**Work instruction:**
Write the entries out again exactly; any picture among them gets left out.

Start of Given records

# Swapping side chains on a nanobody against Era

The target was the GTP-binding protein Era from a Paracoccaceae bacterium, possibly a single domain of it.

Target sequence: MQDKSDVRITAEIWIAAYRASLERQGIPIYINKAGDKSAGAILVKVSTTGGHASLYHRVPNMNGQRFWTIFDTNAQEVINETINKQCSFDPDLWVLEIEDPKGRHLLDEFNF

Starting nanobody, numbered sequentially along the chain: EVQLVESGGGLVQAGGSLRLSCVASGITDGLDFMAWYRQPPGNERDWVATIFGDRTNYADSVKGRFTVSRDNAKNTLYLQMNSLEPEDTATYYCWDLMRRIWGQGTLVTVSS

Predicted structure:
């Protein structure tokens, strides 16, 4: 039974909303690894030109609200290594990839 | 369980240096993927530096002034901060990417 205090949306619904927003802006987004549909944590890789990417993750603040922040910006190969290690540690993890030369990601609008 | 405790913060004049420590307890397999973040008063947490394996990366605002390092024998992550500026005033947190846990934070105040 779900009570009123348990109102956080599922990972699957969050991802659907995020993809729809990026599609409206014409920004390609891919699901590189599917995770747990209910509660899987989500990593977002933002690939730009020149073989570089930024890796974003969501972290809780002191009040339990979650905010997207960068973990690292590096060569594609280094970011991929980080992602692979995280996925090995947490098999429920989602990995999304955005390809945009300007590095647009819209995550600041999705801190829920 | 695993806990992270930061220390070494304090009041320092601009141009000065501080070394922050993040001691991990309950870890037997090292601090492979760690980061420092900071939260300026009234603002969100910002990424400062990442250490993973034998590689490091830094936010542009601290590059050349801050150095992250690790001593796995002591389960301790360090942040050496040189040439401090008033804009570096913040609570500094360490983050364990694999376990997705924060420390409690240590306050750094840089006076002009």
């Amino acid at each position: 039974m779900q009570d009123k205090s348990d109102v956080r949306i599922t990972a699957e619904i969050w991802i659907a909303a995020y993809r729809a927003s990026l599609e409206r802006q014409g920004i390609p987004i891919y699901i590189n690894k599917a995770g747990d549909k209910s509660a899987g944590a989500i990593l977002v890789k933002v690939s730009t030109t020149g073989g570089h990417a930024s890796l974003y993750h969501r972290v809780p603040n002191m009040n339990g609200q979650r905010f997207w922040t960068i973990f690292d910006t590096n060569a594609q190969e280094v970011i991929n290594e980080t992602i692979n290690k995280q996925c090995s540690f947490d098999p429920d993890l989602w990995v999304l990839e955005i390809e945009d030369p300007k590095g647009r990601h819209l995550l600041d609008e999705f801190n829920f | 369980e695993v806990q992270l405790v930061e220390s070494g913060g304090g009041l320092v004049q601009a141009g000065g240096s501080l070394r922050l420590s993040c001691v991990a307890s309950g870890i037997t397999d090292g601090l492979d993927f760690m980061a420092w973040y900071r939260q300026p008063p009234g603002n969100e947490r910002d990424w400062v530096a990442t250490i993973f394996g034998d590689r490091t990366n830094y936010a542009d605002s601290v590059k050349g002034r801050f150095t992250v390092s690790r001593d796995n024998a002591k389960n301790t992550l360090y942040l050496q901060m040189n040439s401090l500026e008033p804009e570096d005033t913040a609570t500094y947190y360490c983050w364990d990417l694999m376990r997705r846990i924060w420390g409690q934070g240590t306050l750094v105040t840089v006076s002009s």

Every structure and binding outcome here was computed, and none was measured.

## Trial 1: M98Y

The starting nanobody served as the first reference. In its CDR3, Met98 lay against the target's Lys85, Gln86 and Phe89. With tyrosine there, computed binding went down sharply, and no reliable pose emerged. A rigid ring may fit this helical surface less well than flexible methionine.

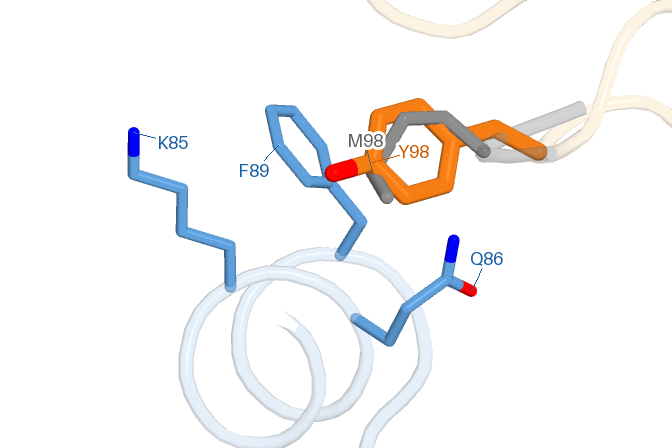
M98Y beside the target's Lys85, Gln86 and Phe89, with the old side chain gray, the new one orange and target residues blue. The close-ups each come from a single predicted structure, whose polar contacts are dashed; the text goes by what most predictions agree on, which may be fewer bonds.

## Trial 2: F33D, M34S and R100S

End of Given records

**Solution to this exercise:**
# Swapping side chains on a nanobody against Era

The target was the GTP-binding protein Era from a Paracoccaceae bacterium, possibly a single domain of it.

Target sequence: MQDKSDVRITAEIWIAAYRASLERQGIPIYINKAGDKSAGAILVKVSTTGGHASLYHRVPNMNGQRFWTIFDTNAQEVINETINKQCSFDPDLWVLEIEDPKGRHLLDEFNF

Starting nanobody, numbered sequentially along the chain: EVQLVESGGGLVQAGGSLRLSCVASGITDGLDFMAWYRQPPGNERDWVATIFGDRTNYADSVKGRFTVSRDNAKNTLYLQMNSLEPEDTATYYCWDLMRRIWGQGTLVTVSS

Predicted structure:
């Protein structure tokens, strides 16, 4: 039974909303690894030109609200290594990839 | 369980240096993927530096002034901060990417 205090949306619904927003802006987004549909944590890789990417993750603040922040910006190969290690540690993890030369990601609008 | 405790913060004049420590307890397999973040008063947490394996990366605002390092024998992550500026005033947190846990934070105040 779900009570009123348990109102956080599922990972699957969050991802659907995020993809729809990026599609409206014409920004390609891919699901590189599917995770747990209910509660899987989500990593977002933002690939730009020149073989570089930024890796974003969501972290809780002191009040339990979650905010997207960068973990690292590096060569594609280094970011991929980080992602692979995280996925090995947490098999429920989602990995999304955005390809945009300007590095647009819209995550600041999705801190829920 | 695993806990992270930061220390070494304090009041320092601009141009000065501080070394922050993040001691991990309950870890037997090292601090492979760690980061420092900071939260300026009234603002969100910002990424400062990442250490993973034998590689490091830094936010542009601290590059050349801050150095992250690790001593796995002591389960301790360090942040050496040189040439401090008033804009570096913040609570500094360490983050364990694999376990997705924060420390409690240590306050750094840089006076002009």
């Amino acid at each position: 039974m779900q009570d009123k205090s348990d109102v956080r949306i599922t990972a699957e619904i969050w991802i659907a909303a995020y993809r729809a927003s990026l599609e409206r802006q014409g920004i390609p987004i891919y699901i590189n690894k599917a995770g747990d549909k209910s509660a899987g944590a989500i990593l977002v890789k933002v690939s730009t030109t020149g073989g570089h990417a930024s890796l974003y993750h969501r972290v809780p603040n002191m009040n339990g609200q979650r905010f997207w922040t960068i973990f690292d910006t590096n060569a594609q190969e280094v970011i991929n290594e980080t992602i692979n290690k995280q996925c090995s540690f947490d098999p429920d993890l989602w990995v999304l990839e955005i390809e945009d030369p300007k590095g647009r990601h819209l995550l600041d609008e999705f801190n829920f | 369980e695993v806990q992270l405790v930061e220390s070494g913060g304090g009041l320092v004049q601009a141009g000065g240096s501080l070394r922050l420590s993040c001691v991990a307890s309950g870890i037997t397999d090292g601090l492979d993927f760690m980061a420092w973040y900071r939260q300026p008063p009234g603002n969100e947490r910002d990424w400062v530096a990442t250490i993973f394996g034998d590689r490091t990366n830094y936010a542009d605002s601290v590059k050349g002034r801050f150095t992250v390092s690790r001593d796995n024998a002591k389960n301790t992550l360090y942040l050496q901060m040189n040439s401090l500026e008033p804009e570096d005033t913040a609570t500094y947190y360490c983050w364990d990417l694999m376990r997705r846990i924060w420390g409690q934070g240590t306050l750094v105040t840089v006076s002009s």

Every structure and binding outcome here was computed, and none was measured.

## Trial 1: M98Y

The starting nanobody served as the first reference. In its CDR3, Met98 lay against the target's Lys85, Gln86 and Phe89. With tyrosine there, computed binding went down sharply, and no reliable pose emerged. A rigid ring may fit this helical surface less well than flexible methionine.

M98Y beside the target's Lys85, Gln86 and Phe89, with the old side chain gray, the new one orange and target residues blue. The close-ups each come from a single predicted structure, whose polar contacts are dashed; the text goes by what most predictions agree on, which may be fewer bonds.

## Trial 2: F33D, M34S and R100S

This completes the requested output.